Мы дали адрес дома, где жил Пьер, а также адрес его конторы, и это еще больше сбило беднягу с толку, поскольку милиция набиралась как из деловых, так и из жилых кварталов, и Пьер мог оказаться одновременно в двух подразделениях. Наконец нам было позволено удалиться, после того, как мы получили документ, удостоверяющий, что мы являемся братом и сестрой Пьера Бюссона дю Шарме, принадлежащего к ложе St.Julien de l'Etroite Union[26]
, каковое обстоятельство, когда Робер о нем вспомнил, оказало незамедлительное действие на нашего чиновника.– Связи – это все, – шепнул мне на ухо Робер, – даже когда город охвачен революцией.
Пока мы были в окружении милиции или находились в ратуше, среди должностных лиц, мы были избавлены от слухов, но стоило нам выйти из дверей, как мы снова оказались в самой их гуще. В лесах Боннетабля скрываются многие сотни разбойников. Банды мародеров из Монмирайля терроризируют всю округу от Ферте-Бернара до Ле-Мана. Я, как только это услышала, была готова немедленно ехать домой, несмотря ни на какие опасности, но Робер твердо вел меня через толпу к нашему шарабану, не придавая серьезного значения этому последнему слуху.

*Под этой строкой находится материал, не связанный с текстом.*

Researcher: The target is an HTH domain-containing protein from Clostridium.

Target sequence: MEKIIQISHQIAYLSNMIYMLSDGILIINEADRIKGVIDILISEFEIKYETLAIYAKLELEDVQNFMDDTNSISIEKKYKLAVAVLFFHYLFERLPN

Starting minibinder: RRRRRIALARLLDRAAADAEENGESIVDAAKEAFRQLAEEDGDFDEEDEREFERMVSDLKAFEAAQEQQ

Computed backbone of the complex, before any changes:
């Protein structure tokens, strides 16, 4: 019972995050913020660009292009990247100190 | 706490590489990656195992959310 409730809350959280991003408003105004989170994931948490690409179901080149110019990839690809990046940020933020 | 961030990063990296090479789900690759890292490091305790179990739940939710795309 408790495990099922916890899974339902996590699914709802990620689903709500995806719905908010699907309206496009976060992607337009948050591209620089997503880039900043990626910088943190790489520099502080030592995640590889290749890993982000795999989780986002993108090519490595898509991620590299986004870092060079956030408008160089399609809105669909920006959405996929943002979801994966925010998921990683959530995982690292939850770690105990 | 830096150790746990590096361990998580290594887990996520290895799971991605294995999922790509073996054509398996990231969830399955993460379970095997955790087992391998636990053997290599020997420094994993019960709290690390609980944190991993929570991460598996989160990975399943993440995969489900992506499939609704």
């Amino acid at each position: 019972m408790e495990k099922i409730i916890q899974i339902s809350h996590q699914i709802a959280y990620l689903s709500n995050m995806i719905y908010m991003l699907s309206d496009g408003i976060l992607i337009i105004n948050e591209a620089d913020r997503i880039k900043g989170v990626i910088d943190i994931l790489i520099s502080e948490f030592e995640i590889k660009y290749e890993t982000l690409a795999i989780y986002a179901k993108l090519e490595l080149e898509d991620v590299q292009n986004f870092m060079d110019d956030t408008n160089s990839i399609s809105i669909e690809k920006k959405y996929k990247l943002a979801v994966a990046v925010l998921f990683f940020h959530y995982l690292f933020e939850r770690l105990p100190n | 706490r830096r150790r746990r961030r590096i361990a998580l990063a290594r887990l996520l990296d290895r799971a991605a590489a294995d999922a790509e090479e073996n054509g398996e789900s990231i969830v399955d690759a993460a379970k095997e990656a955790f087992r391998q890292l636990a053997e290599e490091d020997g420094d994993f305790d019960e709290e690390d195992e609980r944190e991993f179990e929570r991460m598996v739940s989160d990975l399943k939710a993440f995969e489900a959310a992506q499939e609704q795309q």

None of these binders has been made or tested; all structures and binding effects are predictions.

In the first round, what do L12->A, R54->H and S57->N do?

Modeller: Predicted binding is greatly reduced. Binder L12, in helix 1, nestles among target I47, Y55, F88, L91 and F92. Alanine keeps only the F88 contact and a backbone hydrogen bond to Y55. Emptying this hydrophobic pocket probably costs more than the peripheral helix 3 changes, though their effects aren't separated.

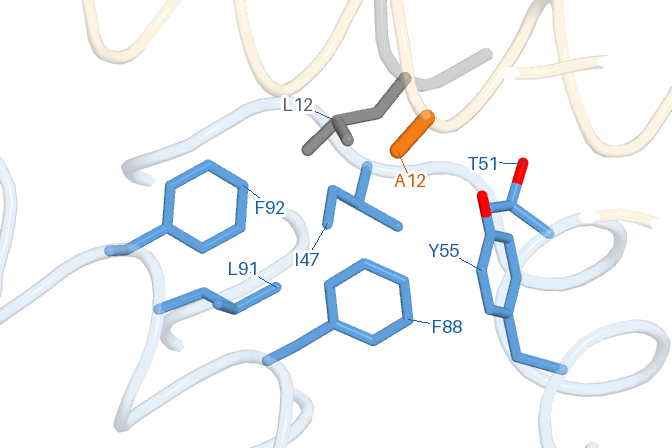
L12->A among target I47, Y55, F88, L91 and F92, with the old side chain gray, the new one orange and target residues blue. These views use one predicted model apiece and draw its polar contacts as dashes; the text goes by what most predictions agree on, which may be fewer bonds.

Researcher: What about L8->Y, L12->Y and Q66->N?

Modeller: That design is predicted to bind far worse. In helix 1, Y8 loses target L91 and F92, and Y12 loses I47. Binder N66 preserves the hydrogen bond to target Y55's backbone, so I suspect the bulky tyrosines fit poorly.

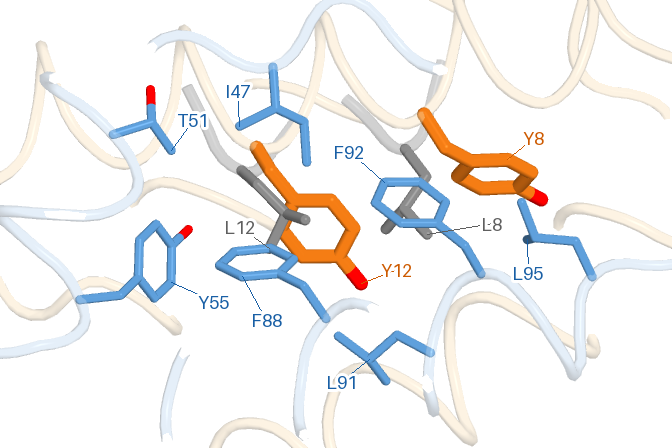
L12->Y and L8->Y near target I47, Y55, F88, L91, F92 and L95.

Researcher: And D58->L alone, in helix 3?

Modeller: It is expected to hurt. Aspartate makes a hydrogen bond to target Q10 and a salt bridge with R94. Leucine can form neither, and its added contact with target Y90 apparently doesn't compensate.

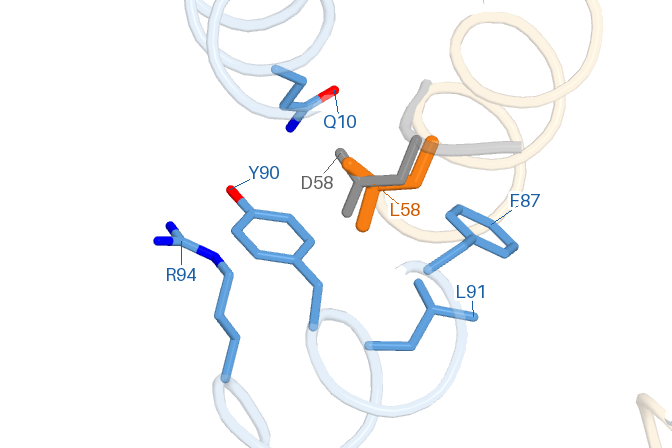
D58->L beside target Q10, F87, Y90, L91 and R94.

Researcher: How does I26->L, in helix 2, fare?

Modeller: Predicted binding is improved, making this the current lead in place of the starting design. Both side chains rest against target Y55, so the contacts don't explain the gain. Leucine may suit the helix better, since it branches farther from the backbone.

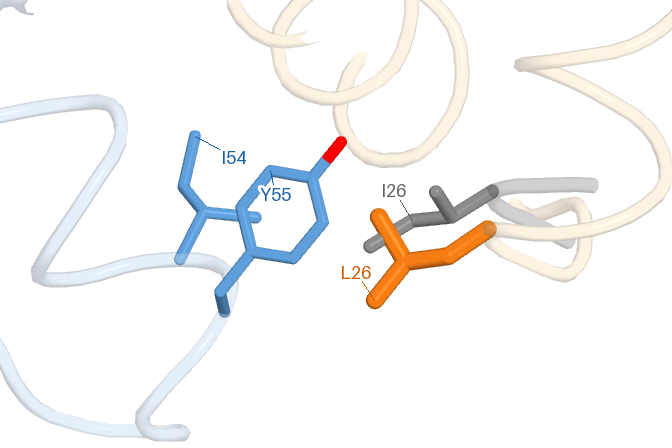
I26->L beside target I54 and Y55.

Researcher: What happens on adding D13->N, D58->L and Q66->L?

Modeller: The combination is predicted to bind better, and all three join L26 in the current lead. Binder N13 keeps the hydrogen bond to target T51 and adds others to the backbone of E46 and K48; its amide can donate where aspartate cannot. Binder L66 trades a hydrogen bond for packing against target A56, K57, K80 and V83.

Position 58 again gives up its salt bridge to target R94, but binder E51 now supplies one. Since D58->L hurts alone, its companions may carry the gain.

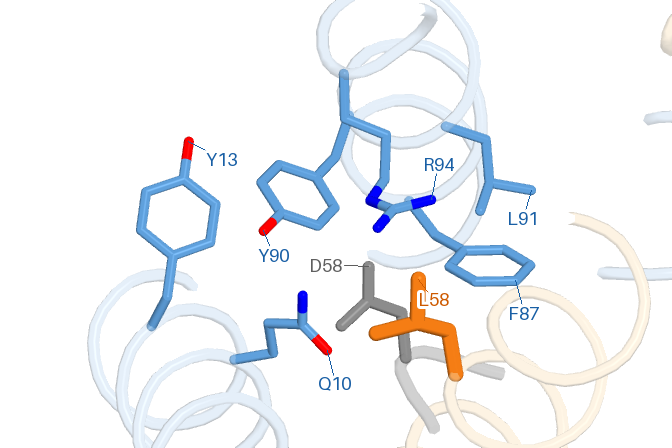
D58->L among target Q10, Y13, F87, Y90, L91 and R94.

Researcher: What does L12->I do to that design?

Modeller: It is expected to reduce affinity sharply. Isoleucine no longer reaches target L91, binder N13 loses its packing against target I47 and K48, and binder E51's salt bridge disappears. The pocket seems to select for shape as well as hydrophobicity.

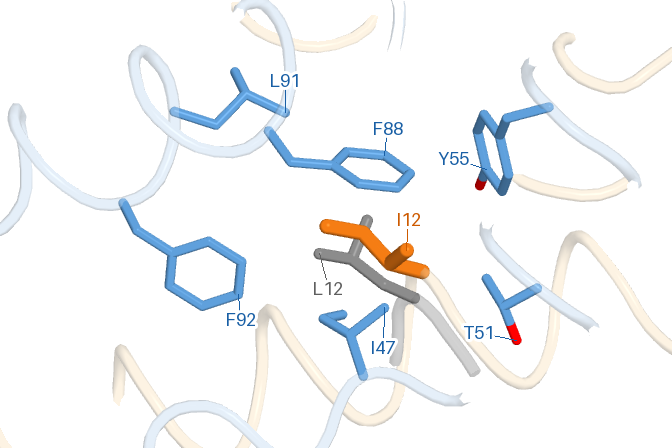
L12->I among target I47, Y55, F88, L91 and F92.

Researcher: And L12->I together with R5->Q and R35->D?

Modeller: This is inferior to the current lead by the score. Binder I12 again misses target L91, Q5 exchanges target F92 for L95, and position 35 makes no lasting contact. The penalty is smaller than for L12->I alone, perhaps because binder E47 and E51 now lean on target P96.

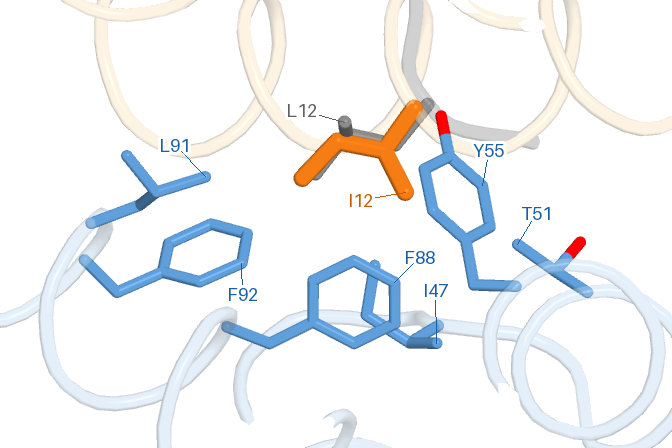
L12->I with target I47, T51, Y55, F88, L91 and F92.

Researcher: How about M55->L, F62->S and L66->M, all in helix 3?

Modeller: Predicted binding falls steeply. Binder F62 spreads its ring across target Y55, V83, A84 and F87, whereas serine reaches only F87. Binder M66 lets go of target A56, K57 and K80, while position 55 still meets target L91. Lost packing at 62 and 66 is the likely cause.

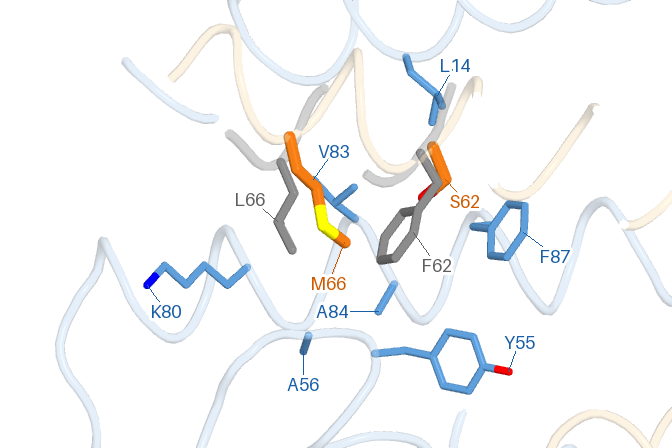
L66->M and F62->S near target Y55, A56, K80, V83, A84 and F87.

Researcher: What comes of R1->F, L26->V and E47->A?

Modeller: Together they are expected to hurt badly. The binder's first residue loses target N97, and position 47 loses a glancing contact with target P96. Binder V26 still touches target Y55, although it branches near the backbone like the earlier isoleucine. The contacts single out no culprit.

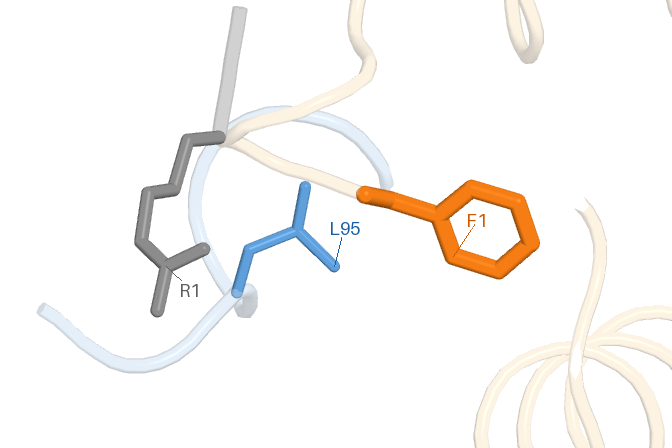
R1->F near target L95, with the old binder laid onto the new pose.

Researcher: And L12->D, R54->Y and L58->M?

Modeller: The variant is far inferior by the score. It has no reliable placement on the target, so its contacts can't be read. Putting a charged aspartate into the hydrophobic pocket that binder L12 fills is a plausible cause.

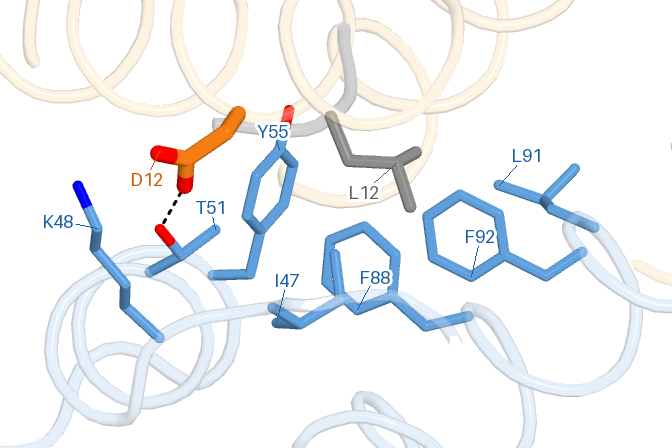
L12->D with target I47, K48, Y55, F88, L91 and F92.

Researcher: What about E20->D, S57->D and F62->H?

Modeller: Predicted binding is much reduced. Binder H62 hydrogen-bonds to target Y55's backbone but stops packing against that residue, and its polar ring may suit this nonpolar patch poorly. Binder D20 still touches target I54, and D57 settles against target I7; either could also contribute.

– Прежде всего мы с тобой никуда не можем двинуться сегодня ночью, не говоря уже о лошади, – сказал он, – и, к тому же, Мишель, Франсуа и все остальные там, на заводе, отлично могут за себя постоять.
Когда мы добрались до дома Пьера возле церкви Сен-Павена, то обнаружили, что в нем полно народа. Кроме его сыновей, которые нацепили крошечные трехцветные кокарды и во весь голос орали: "Да здравствует нация!", там жили незадачливые клиенты Пьера, приехавшие к нему за советом и помощью: удалившийся от дел престарелый купец, вдова с дочерью и молодой человек – этот последний не мог найти себе применения и заработать на хлеб, и Пьер взял его в дом в качестве компаньона для своих сыновей и платил ему жалованье. Младший сынишка Пьера, голенький, стоял в своей кроватке под трехцветным красно-бело-синим пологом.
Самого Пьера дома не было, он находился на своем посту в подразделении гражданской милиции, но его жена Мари сразу же проводила меня в детскую – я была счастлива, узнав, что мальчиков перевели в мансарду, – и я мгновенно погрузилась в тяжелый сон, от которого меня разбудили на следующее утро ненавистные звуки набата, доносившиеся от соседней церкви.